Lavadeiras disputando roupas dos “patrões” para ganhar os míseros tostões que lhes garantem as parcas e não garantidas refeições; operários do porto e de construções, acostumados ao serviço braçal se vêem presos na falta de perspectiva de mudança ou de ascensão social ou de qualquer tipo de melhoria em suas vidas. Além desses, há um morador do lugar que teve os dois braços amputados por uma máquina; outro que luta com uma infecção na perna; uma senhora que vive de suas costuras e tenta poupar a filha de sua inglória sina, preservando-a das malícias dos homens que a cobiçam, já que a sua pureza é sua chance de conseguir um bom casamento e um passaporte para fora dessa vida sofrida e ingrata que levam.

Não bastasse a condição social que se lhes apresenta, também o impaludismo e a tuberculose os assaltam e fazem seus ralos orçamentos se exaurirem (ou serem insuficientes) para que se tratem.
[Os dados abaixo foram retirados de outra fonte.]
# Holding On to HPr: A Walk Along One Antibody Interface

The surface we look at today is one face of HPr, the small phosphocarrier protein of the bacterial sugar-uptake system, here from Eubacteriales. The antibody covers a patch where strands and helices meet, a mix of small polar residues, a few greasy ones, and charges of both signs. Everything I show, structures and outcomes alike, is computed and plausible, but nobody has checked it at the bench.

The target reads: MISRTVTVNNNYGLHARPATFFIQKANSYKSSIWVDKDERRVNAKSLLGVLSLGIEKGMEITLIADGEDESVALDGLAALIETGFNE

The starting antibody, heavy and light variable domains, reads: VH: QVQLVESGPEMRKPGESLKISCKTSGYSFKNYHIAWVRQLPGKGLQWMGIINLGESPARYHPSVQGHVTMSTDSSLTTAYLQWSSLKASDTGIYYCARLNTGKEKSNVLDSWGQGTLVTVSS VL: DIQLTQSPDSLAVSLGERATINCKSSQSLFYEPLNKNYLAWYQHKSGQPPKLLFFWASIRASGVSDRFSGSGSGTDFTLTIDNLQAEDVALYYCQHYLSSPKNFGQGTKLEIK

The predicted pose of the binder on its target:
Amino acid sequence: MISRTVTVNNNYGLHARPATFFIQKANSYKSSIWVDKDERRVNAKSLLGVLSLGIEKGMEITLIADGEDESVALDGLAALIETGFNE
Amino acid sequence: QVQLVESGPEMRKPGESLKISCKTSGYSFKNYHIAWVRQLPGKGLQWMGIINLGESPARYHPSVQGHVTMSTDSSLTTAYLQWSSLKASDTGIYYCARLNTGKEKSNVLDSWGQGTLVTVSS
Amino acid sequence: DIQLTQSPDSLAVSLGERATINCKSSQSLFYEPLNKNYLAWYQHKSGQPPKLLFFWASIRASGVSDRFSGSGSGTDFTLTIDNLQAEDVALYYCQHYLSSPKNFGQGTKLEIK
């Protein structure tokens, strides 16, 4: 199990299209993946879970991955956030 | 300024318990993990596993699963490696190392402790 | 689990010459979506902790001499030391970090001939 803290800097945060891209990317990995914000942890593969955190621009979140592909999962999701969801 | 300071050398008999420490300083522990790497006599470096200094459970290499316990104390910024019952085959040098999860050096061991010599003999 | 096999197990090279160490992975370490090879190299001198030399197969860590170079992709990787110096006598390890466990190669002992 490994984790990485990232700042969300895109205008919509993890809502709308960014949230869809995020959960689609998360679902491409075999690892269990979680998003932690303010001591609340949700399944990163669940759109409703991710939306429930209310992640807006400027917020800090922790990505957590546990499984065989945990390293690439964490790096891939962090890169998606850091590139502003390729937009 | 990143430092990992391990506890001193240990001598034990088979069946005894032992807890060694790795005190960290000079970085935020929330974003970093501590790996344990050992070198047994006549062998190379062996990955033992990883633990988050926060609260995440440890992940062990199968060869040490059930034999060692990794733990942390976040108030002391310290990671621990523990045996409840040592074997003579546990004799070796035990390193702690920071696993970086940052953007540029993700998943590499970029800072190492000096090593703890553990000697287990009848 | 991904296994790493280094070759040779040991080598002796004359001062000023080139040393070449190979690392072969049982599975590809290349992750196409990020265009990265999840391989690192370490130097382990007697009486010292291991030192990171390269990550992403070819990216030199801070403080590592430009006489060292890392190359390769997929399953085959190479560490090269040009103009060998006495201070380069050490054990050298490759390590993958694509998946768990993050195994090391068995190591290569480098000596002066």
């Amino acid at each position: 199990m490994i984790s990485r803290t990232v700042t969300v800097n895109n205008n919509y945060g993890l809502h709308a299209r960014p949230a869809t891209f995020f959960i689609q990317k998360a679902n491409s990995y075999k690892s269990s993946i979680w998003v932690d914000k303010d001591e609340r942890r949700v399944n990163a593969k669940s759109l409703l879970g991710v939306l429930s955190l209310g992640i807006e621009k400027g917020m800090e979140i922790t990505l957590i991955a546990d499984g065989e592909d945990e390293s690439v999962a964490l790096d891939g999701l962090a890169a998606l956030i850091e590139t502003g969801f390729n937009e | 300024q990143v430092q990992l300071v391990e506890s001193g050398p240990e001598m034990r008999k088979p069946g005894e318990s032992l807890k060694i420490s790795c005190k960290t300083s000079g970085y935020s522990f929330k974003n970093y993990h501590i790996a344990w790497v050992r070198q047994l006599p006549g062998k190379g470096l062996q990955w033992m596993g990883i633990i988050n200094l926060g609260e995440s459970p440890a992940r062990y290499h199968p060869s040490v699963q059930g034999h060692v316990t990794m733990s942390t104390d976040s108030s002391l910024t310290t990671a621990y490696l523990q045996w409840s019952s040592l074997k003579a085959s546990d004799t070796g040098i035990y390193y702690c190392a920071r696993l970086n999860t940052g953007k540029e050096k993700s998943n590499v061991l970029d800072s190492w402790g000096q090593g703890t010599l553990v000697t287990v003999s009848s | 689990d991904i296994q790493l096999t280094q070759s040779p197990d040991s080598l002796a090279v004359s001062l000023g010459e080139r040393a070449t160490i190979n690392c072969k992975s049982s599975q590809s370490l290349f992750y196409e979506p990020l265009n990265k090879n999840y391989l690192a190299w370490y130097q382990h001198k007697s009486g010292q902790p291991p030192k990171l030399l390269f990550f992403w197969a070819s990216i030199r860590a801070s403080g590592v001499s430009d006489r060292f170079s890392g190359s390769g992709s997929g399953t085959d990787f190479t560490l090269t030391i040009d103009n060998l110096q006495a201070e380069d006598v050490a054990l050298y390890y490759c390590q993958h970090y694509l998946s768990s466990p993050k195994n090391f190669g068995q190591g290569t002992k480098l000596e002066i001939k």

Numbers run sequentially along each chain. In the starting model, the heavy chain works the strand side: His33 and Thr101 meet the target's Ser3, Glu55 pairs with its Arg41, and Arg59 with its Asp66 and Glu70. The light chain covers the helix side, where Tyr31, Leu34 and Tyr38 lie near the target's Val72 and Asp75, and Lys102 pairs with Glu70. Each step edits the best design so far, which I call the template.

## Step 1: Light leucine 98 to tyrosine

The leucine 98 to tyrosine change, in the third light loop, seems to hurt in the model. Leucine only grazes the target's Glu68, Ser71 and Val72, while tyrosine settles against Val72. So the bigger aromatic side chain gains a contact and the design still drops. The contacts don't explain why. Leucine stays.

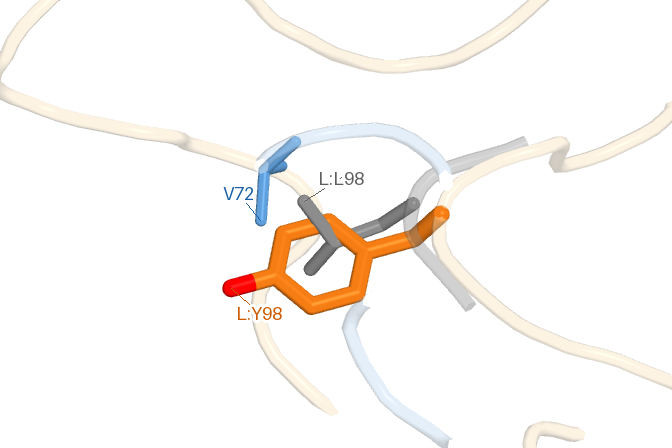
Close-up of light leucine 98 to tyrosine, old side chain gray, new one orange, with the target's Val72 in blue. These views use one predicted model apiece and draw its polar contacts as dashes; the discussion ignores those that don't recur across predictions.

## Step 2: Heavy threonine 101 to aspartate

E assim, nessa toada, desgraçada e miserável que vão levando a vida, agüentando como podem, os infortúnios que chovem sobre suas cabeças.
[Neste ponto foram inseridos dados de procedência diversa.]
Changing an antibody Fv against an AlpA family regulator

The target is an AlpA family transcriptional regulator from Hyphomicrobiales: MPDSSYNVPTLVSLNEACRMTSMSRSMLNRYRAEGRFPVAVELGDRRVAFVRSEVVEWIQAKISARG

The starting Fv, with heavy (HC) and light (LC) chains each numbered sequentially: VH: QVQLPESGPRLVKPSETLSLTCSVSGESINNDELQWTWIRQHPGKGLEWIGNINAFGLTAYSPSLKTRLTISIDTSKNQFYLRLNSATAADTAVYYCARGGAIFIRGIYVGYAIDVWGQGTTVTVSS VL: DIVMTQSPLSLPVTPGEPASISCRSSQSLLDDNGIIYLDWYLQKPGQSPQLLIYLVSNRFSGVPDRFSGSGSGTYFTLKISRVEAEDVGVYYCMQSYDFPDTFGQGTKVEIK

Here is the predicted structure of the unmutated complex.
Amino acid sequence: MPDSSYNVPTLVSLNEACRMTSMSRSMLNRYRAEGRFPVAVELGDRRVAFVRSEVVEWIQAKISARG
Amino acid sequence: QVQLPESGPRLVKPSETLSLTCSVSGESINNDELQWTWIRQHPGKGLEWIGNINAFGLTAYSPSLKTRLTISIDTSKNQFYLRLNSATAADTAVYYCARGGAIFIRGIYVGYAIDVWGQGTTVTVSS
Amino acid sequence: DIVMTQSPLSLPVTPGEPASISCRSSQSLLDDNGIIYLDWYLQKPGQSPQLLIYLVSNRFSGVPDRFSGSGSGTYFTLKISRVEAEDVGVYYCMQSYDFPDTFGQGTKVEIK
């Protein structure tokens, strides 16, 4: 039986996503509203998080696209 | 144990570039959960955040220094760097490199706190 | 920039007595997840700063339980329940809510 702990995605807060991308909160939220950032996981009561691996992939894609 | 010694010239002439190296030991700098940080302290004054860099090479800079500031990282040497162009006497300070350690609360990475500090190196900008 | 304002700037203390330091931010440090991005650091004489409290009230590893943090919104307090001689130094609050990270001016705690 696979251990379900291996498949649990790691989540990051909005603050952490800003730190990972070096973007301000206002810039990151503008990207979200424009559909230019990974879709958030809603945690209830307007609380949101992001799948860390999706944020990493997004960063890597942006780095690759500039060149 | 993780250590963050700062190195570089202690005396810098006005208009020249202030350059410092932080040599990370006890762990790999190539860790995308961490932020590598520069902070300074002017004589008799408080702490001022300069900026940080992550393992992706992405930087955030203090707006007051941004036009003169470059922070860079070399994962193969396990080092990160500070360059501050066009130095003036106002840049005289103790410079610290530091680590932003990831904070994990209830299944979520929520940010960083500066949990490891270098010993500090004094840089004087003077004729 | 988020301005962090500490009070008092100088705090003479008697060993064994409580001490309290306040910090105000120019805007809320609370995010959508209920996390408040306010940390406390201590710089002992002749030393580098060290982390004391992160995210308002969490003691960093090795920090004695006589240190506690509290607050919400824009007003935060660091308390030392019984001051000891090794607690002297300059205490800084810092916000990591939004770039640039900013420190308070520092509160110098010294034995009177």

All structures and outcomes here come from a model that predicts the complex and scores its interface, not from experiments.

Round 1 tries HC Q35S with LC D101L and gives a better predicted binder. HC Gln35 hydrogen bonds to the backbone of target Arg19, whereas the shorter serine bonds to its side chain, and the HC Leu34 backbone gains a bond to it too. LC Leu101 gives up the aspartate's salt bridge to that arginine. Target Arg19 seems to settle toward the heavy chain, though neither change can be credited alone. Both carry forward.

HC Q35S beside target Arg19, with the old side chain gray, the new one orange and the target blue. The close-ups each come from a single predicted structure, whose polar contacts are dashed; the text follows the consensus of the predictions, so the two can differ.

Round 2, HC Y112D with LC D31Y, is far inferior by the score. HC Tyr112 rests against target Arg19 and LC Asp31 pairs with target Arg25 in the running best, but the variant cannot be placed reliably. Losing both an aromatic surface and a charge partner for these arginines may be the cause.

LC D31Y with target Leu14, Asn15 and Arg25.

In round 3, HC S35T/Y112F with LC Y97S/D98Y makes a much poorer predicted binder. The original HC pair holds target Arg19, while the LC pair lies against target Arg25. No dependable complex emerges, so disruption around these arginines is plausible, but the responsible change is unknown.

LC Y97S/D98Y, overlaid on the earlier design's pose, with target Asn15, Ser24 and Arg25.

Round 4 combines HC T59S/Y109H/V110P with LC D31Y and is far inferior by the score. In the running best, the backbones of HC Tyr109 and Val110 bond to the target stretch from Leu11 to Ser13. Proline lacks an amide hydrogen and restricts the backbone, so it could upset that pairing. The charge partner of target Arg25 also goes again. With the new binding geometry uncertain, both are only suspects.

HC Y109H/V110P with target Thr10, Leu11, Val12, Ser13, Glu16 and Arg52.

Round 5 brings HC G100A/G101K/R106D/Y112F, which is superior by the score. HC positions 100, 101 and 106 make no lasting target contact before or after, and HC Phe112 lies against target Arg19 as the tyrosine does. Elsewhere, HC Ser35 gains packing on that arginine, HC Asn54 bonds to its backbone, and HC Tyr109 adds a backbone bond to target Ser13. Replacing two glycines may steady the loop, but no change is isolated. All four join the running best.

O suor que serve de título ao livro é o mesmo que brota aos borbotões debaixo do telhado escaldante no quarto sem ventilação que chamam de casa. Da mesma forma que o cortiço de Azevedo exercia uma influência sobre seus moradores, infestando-os com as doenças e pestilências, corrompendo-lhes as esperanças; também o casarão nº 68 aparece como uma entidade pronta a lançar por terra qualquer esperança de melhoria ou de justiça. Mas é aí que surgem as diferenças entre os dois livros.

Jorge Amado viveu na ladeira do Pelourinho (local onde se localiza o casarão 68) e vivenciou a experiência desses sujeitos abandonados à própria sorte, mas, apesar da triste constatação de sua situação, o autor faz uso mais prático de sua literatura: quis que ela se tornasse a possível fagulha de uma explosão revolucionária.

A militância de Jorge Amado no partido comunista orientou seus esforços e sua pena para fazer de Suor um dispositivo suscitador de consciência, consciência de classe e da opressão em que esses sujeitos viviam. Suor está para os trabalhadores urbanos e para a coletividade assim como Cacau está para os agrícolas e para as percepções particulares da desigualdade.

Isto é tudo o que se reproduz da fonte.